__TASK REQUIREMENTS__: The answer must be every line of the records below that contains the word "nitrogen", copied out.

__INPUT FOR THIS TASK__:
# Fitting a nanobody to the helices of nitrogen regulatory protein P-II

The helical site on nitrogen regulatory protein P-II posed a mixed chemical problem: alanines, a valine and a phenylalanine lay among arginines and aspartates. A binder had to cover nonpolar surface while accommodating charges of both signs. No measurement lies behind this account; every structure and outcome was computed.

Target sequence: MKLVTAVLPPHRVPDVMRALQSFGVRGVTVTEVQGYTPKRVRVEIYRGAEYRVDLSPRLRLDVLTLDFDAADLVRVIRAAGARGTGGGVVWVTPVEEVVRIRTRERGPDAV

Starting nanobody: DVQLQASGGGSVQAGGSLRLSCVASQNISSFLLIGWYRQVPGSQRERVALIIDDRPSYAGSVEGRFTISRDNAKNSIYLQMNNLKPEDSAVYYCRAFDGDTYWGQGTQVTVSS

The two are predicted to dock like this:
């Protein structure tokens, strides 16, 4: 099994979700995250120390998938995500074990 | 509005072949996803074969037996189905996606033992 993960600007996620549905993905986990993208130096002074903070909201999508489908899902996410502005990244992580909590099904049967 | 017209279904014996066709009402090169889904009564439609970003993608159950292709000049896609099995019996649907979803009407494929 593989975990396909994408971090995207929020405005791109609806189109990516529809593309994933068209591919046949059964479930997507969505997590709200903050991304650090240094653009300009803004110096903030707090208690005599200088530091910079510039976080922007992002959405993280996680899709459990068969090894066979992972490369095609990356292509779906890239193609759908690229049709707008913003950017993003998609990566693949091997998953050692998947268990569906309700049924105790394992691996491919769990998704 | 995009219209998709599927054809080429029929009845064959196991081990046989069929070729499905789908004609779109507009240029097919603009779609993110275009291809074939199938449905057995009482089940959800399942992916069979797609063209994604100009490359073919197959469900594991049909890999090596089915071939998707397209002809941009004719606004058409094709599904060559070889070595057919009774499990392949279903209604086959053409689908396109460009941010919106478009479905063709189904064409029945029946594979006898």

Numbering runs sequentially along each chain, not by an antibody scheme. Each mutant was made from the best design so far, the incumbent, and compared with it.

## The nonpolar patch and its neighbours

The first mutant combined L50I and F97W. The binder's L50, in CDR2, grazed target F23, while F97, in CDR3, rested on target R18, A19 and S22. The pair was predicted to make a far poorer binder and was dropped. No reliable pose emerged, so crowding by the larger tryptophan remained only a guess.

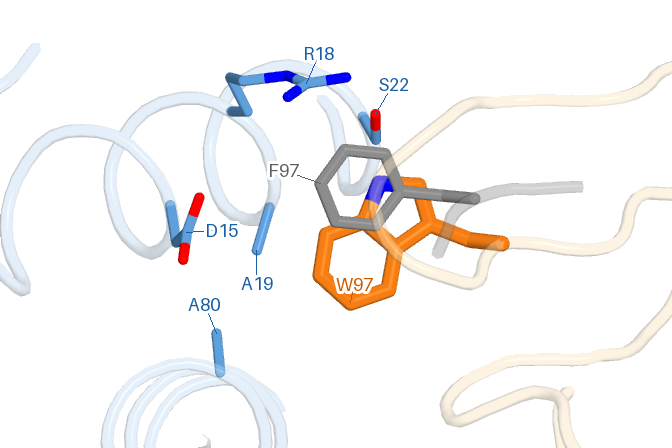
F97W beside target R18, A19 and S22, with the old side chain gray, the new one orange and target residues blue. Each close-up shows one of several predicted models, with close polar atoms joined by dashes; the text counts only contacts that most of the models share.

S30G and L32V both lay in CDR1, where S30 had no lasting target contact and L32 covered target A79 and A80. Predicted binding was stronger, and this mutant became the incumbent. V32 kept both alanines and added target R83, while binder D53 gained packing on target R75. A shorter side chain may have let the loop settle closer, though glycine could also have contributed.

__SOLVED EXERCISE__:
# Fitting a nanobody to the helices of nitrogen regulatory protein P-II
The helical site on nitrogen regulatory protein P-II posed a mixed chemical problem: alanines, a valine and a phenylalanine lay among arginines and aspartates. A binder had to cover nonpolar surface while accommodating charges of both signs. No measurement lies behind this account; every structure and outcome was computed.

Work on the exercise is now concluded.